[[ Source information open ]]

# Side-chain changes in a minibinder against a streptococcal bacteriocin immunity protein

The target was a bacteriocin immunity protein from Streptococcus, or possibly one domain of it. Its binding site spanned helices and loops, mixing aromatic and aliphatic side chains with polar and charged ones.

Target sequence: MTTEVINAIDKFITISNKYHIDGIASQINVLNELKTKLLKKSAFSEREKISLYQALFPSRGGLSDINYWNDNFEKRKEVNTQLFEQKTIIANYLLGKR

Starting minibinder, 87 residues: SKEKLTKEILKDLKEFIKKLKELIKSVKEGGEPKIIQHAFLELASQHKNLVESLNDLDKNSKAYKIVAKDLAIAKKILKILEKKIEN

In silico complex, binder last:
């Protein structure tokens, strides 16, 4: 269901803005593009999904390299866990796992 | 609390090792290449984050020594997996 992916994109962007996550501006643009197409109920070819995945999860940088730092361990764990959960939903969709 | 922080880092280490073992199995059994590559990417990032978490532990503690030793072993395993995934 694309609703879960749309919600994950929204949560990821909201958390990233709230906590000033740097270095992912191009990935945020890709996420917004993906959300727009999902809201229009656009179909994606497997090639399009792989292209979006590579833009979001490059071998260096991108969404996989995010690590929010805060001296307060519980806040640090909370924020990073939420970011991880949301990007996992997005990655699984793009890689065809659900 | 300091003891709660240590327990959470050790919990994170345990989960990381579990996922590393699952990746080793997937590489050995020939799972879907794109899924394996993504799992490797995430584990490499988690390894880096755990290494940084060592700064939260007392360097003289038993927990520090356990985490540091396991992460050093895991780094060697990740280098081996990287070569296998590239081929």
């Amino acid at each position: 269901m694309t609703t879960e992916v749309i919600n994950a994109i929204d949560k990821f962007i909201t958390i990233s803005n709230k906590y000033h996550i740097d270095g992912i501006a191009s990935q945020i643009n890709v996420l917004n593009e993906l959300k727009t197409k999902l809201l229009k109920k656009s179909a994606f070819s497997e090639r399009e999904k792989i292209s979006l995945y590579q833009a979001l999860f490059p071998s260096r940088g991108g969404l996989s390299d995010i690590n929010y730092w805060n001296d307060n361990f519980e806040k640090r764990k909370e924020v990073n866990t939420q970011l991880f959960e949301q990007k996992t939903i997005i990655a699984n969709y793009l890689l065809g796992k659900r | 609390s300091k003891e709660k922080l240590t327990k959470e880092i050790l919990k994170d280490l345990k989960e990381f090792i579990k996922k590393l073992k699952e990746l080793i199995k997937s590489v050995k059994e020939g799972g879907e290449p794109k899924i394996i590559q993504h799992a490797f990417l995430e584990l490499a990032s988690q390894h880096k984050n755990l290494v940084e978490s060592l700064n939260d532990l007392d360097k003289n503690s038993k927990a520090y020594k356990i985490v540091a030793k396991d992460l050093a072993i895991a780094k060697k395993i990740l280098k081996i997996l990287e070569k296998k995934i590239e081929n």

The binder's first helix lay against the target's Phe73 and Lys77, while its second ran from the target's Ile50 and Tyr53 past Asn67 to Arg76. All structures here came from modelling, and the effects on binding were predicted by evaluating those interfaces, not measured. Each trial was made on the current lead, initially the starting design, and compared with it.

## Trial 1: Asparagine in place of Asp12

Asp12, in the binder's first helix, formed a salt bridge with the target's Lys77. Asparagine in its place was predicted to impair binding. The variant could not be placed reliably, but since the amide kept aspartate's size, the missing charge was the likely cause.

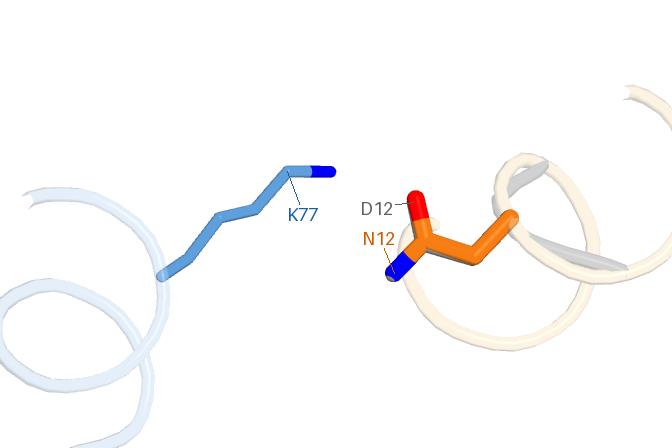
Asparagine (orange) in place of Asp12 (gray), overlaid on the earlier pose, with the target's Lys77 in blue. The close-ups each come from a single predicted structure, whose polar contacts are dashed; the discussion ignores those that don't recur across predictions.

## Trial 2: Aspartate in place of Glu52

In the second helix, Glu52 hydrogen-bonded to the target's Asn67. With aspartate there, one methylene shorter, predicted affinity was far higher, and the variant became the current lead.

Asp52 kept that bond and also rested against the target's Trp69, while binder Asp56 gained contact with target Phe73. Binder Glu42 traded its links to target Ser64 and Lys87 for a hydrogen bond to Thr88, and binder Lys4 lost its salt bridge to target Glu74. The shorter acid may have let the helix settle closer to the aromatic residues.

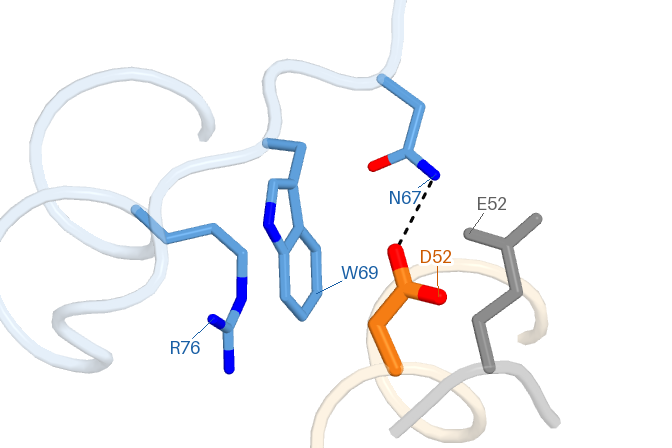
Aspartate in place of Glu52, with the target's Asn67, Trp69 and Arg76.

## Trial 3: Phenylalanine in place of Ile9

[[ Source information closed ]]

Action item → Only lines containing the word "lead" should appear in the answer, and every such line from the records above must be there.

Answer below →
The binder's first helix lay against the target's Phe73 and Lys77, while its second ran from the target's Ile50 and Tyr53 past Asn67 to Arg76. All structures here came from modelling, and the effects on binding were predicted by evaluating those interfaces, not measured. Each trial was made on the current lead, initially the starting design, and compared with it.
In the second helix, Glu52 hydrogen-bonded to the target's Asn67. With aspartate there, one methylene shorter, predicted affinity was far higher, and the variant became the current lead.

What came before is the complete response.